Gerhard Zoubek vom Biohof Adamah zweifelt die Sinnhaftigkeit der Registrierkassen- und Belegerteilungspflicht an. Schließlich könne man, hypothetisch gesprochen, seine Produkte immer noch verkaufen, ohne eine Rechnung dafür auszustellen. Für die Kunden und Kundinnen mache es keinen Unterschied, sie würden die Zettel ohnehin gleich nach dem Kauf wegschmeißen, sagt er, auch wenn sie eigentlich verpflichtet wären, damit den Verkaufsort zu verlassen. Darüber hinaus stellen die handelsüblichen Thermotransferdrucker, die für elektronische Registrierkassen benötigt werden, aufgrund von diversen Giftstoffen im Papier und in der Druckertinte eine Umweltbelastung dar. Systeme auf Recyclingbasis werden leider derzeit noch nicht angeboten. Wie das alles in der Praxis funktionieren soll, wird sich bei Gerhard Zoubek erst in den nächsten Wochen zeigen, denn der Biohof Adamah befindet sich noch in der Beschaffungsphase der Registrierkassen. Die Kosten der Anschaffung für die 9 Marktstände des Biohofs belaufen sich pro Standort auf mehrere Tausend Euro.

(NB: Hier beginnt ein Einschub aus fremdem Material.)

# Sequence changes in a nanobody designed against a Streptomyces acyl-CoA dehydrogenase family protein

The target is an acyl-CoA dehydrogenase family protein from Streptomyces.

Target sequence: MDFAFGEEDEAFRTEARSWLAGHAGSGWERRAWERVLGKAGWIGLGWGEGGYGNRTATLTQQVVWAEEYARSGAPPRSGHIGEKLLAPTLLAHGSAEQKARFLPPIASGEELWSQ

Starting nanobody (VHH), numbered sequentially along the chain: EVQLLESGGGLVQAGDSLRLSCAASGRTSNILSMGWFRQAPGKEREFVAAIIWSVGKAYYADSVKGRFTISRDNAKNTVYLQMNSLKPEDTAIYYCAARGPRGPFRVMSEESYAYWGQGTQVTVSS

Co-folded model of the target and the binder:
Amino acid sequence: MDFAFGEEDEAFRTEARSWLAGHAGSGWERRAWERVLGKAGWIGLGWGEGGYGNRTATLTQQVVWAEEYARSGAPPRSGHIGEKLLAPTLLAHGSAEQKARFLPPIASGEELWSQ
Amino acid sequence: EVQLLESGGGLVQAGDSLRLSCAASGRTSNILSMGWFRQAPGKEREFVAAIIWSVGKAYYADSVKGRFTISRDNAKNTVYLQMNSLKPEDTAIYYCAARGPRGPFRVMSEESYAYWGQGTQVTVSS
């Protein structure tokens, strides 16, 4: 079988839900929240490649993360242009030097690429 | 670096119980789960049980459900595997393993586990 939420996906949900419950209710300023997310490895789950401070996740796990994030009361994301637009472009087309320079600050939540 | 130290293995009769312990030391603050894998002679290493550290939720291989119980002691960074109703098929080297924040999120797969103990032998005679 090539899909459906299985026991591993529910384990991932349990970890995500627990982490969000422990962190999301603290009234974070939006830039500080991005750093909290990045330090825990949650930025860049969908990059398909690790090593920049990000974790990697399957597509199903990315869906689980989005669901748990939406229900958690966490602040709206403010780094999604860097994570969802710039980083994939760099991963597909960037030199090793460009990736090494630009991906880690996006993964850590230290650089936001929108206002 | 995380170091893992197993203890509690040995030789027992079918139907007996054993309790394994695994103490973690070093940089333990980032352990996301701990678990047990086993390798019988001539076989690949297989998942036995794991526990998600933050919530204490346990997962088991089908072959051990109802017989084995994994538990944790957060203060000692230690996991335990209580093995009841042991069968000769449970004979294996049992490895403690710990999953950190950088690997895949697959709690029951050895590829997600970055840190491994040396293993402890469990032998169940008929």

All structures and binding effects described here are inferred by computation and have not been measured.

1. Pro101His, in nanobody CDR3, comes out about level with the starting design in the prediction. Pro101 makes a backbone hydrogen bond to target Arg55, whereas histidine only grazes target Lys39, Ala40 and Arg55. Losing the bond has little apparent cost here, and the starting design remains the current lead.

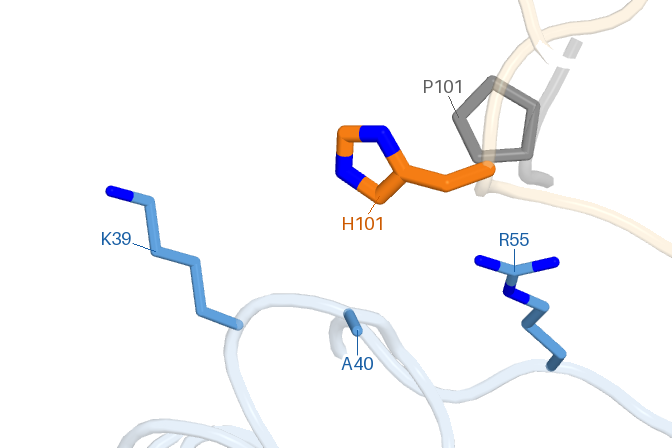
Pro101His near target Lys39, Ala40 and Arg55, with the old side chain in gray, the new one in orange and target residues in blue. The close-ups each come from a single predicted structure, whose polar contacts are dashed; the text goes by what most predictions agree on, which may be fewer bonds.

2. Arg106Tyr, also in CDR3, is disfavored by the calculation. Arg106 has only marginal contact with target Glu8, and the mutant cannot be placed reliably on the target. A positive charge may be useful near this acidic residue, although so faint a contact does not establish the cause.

Biobauer Rudi Maierhofer sieht die Registrierkassenpflicht nicht so negativ, allerdings ist er davon auch nicht so stark betroffen wie andere Direktanbieter. Er betreibt zusammen mit seiner Frau seit 2013 einen 24-Stunden-Selbstbedienungs-Bioladen namens „Bioplatzl“ in der Nähe von Karlstetten (Niederösterreich). Sein Geschäft fällt unter das Automatengesetz, das von der Registrierkassen- und Belegerteilungspflicht ausgenommen ist. Für Lieferungen an große Bioläden – die nur etwas mehr als ein Drittel seines Gesamtumsatzes ausmachen – stellt er ohnehin Rechnungen aus. Für ihn hat sich seit Anfang des Jahres also nichts verändert.
Verena Trenkwalder, Vorsitzende des Fachsenats in der Kammer für Wirtschaftstreuhänder in Oberösterreich, beklagt in einem Interview mit dem Wirtschaftsblatt, dass die Reform unklar formuliert sei und dadurch Klein- und Mittelbetriebe besonders belaste: „Es wurde das Pferd von hinten aufgezäumt.“ Das Finanzministerium weist diese Kritik entschieden zurück. Nach eigenen Angaben habe es vor der Reform „kaum so einen eingehender Legistik-Prozess gegeben.“ „Wir haben intensiv mit den Vertretern der Wirtschaft zusammen gearbeitet“, heißt es offiziell. Das Landwirtschaftsministerium gibt an: „ Wir haben sicher unseren Beitrag geleistet, dass das für die Bauern so wenig Impact hat wie möglich.“ Wie dieser Beitrag aussieht, konnte allerdings nicht näher erläutert werde. Im Allgemeinen scheint es als sei man sich noch nicht ganz über die real gerade aufgetretenen Probleme der Direktvermarkter und Vermarkterinnen klar. Um den Unternehmen Zeit zur Anpassung an die Veränderungen zu geben, ist das erste Quartal 2016 straffrei gestellt und in Ausnahmefällen das zweite Quartal auch. Bei Fragen und Beschwerden verweist das BMF auf seine Webseite.